Start of Block

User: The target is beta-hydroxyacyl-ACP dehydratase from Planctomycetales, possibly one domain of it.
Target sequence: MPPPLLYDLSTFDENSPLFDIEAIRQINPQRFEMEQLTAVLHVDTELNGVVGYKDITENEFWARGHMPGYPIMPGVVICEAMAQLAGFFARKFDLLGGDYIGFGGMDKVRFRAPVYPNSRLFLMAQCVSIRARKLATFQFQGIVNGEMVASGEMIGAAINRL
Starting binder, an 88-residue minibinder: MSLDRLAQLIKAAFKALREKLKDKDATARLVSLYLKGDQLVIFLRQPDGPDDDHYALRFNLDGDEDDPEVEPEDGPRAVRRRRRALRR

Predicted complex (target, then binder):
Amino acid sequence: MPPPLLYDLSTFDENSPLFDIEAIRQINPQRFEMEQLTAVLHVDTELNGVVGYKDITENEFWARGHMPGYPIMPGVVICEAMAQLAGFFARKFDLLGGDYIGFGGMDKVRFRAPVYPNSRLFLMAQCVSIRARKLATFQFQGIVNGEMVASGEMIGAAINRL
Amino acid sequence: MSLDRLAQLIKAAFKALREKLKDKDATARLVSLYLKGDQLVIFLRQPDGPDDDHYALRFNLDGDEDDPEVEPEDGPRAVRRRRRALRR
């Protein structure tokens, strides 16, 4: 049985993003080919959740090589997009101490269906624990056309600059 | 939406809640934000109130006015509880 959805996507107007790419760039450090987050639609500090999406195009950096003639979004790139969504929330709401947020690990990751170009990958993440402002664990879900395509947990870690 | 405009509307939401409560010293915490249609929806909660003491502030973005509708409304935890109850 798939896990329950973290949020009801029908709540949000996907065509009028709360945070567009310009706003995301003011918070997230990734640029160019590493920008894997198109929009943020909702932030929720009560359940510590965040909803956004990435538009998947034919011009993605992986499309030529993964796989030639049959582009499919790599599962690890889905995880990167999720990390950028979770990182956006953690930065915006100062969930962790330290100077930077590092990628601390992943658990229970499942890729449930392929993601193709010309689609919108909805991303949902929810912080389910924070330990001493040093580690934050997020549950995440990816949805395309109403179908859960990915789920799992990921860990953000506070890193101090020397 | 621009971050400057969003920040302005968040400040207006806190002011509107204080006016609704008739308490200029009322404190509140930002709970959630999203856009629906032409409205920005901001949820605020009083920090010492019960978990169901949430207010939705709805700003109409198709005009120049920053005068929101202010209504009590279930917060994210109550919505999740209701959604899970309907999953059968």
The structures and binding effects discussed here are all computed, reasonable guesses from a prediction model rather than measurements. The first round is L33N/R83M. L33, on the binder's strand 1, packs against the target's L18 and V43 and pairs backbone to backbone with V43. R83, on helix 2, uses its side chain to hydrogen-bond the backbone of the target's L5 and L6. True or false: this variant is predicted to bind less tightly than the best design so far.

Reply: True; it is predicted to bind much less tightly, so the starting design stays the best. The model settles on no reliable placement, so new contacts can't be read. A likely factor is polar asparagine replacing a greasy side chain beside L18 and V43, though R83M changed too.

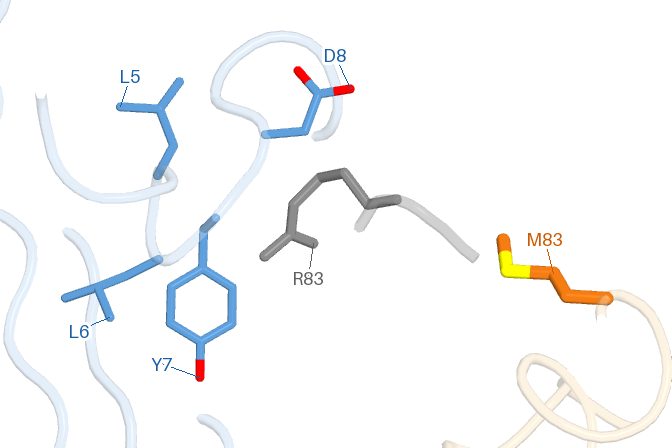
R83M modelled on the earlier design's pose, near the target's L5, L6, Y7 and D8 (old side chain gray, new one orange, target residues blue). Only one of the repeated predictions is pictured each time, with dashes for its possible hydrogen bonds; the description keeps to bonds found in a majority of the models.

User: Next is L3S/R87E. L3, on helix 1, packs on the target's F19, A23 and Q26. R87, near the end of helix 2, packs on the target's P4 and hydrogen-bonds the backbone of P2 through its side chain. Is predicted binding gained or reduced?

End of Block
Start of Block

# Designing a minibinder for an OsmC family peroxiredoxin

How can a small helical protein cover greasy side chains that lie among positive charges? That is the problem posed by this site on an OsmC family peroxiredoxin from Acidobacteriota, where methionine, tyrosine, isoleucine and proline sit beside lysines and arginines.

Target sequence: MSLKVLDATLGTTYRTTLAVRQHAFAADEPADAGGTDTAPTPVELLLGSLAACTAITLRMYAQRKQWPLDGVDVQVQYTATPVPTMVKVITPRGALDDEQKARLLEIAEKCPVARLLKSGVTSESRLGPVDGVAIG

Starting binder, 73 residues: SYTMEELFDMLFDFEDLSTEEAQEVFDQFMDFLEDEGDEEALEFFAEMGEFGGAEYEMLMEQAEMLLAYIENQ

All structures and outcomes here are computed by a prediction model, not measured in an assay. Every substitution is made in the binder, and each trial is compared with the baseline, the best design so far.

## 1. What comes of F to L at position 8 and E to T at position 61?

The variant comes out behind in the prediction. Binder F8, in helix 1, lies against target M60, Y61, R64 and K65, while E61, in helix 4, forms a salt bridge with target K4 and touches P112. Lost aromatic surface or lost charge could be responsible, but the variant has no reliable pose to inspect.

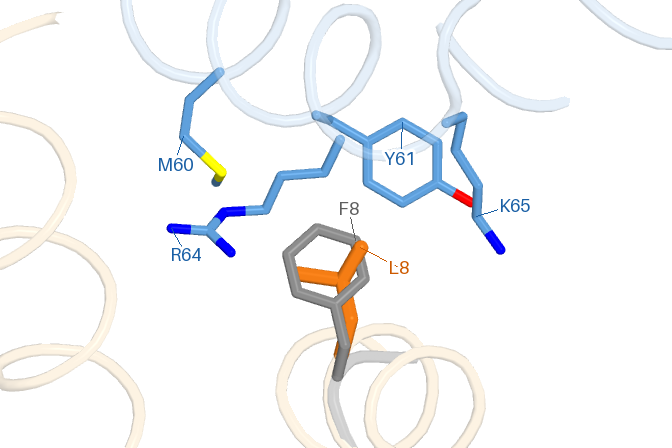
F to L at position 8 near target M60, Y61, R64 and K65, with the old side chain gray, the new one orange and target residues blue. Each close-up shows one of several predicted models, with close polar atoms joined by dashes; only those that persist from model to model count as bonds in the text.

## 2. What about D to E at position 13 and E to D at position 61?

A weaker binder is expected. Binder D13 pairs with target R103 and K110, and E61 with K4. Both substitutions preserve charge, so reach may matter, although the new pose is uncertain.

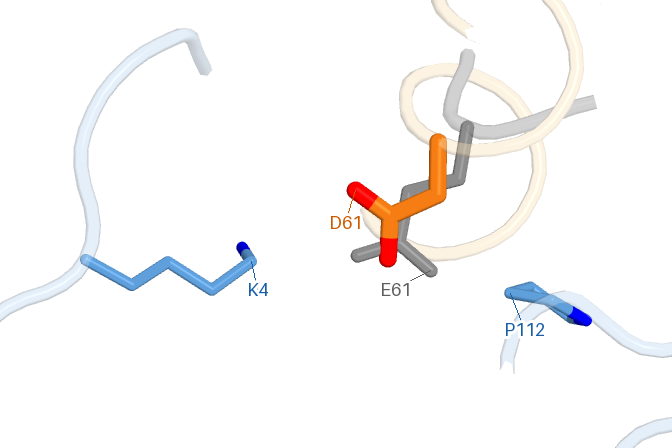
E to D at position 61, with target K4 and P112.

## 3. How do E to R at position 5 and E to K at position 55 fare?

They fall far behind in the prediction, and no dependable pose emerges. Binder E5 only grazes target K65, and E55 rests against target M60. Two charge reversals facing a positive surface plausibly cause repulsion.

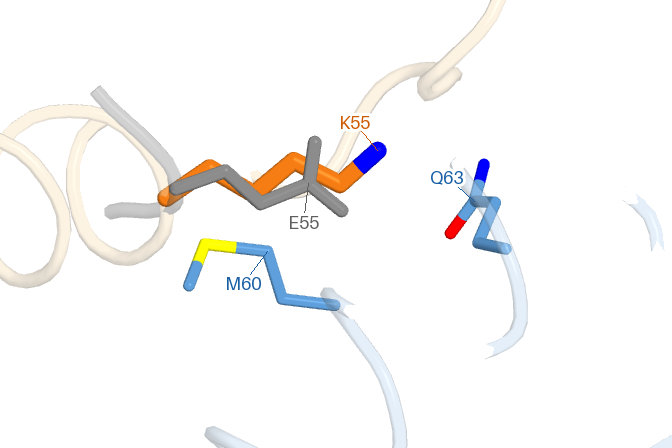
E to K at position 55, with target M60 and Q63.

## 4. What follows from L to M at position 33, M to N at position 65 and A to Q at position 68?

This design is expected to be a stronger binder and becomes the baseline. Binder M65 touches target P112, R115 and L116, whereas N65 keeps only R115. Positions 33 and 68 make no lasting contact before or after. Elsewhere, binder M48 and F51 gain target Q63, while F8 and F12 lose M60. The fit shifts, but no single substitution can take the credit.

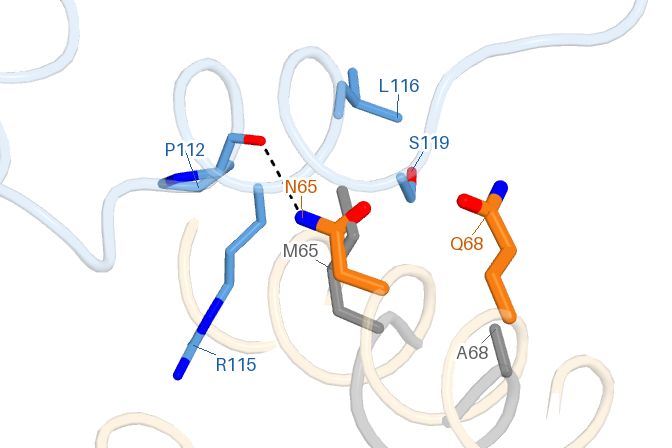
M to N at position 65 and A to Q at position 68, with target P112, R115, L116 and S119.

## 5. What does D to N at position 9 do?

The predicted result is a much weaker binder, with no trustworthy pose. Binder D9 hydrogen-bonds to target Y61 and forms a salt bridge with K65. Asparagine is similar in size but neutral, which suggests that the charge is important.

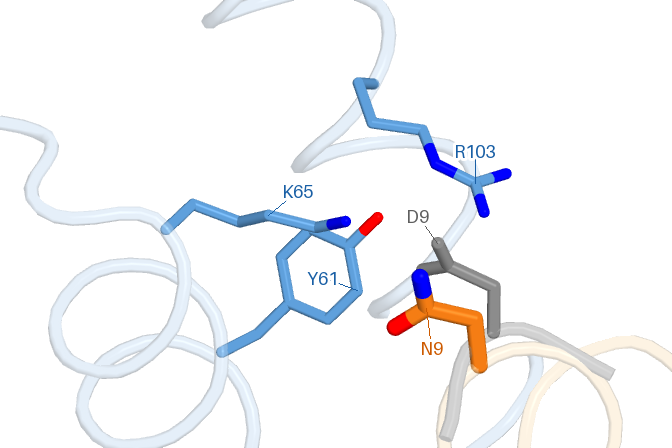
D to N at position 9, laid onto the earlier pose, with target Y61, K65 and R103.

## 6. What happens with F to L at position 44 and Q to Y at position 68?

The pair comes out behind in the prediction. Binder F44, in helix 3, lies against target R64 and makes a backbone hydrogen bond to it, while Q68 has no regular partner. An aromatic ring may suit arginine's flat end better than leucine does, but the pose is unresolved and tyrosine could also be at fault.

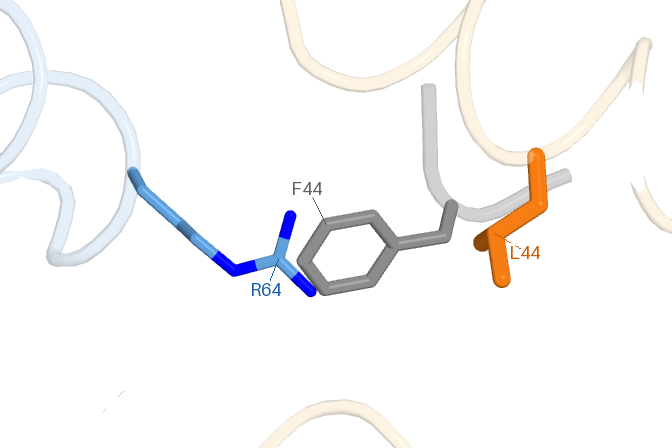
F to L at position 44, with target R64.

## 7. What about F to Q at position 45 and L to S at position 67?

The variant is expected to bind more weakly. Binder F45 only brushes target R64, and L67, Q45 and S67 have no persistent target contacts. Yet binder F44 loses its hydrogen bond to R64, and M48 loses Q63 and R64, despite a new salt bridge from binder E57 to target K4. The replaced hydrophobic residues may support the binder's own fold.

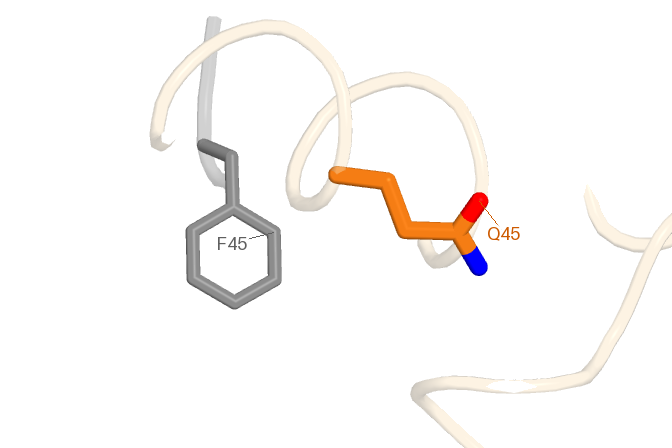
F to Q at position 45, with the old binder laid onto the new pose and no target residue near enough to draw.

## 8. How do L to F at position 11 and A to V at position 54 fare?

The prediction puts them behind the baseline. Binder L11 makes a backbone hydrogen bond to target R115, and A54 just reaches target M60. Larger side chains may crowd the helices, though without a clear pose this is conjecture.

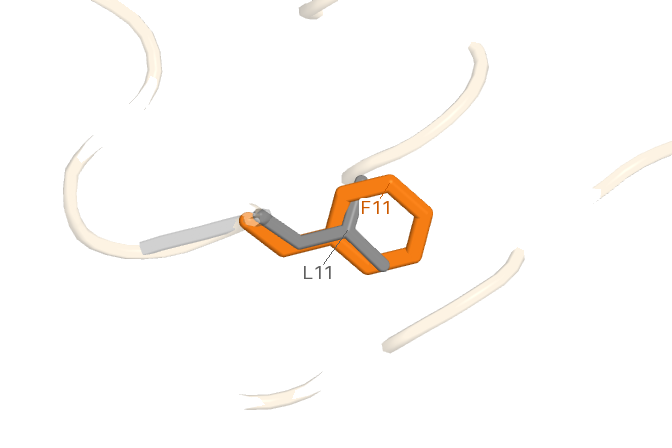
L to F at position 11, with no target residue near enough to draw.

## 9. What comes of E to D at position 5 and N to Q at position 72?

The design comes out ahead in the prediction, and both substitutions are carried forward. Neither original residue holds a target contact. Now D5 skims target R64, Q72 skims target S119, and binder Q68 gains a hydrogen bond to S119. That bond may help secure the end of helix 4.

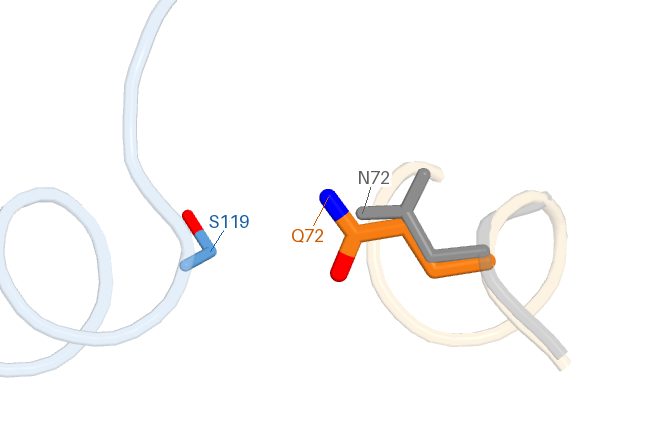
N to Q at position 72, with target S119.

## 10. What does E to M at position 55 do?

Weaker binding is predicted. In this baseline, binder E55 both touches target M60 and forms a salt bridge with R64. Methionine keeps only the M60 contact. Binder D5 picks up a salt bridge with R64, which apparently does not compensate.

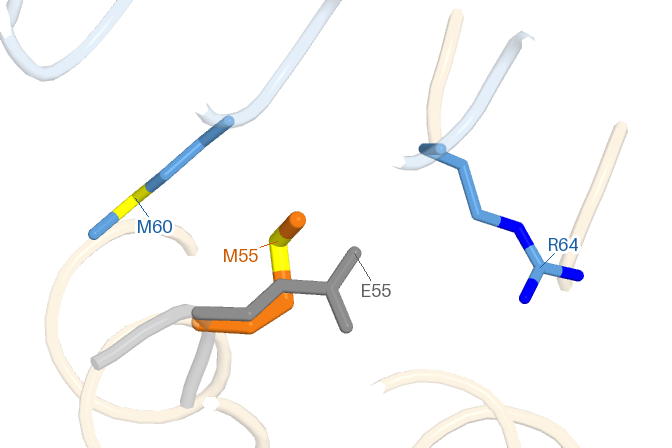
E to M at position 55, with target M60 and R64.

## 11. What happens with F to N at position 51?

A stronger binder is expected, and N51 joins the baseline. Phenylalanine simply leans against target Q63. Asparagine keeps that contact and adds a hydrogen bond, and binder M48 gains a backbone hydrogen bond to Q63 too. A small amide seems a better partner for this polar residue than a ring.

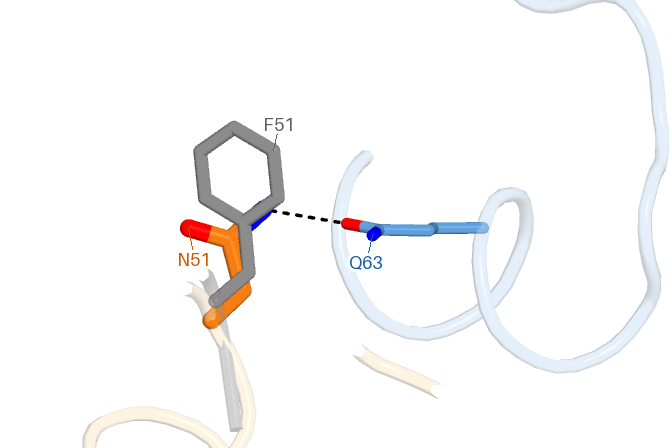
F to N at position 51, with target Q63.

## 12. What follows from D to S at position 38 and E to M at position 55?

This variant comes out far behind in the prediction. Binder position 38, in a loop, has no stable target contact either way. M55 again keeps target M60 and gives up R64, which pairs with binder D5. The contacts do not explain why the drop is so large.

End of Block

__Work required__. Look above for the line with "E to K at position 55, with" and the line with "L116 and S119.". Give again exactly those two lines and all lines between them, pictures excluded.

__Solution to this exercise__.
E to K at position 55, with target M60 and Q63.

## 4. What follows from L to M at position 33, M to N at position 65 and A to Q at position 68?

This design is expected to be a stronger binder and becomes the baseline. Binder M65 touches target P112, R115 and L116, whereas N65 keeps only R115. Positions 33 and 68 make no lasting contact before or after. Elsewhere, binder M48 and F51 gain target Q63, while F8 and F12 lose M60. The fit shifts, but no single substitution can take the credit.

M to N at position 65 and A to Q at position 68, with target P112, R115, L116 and S119.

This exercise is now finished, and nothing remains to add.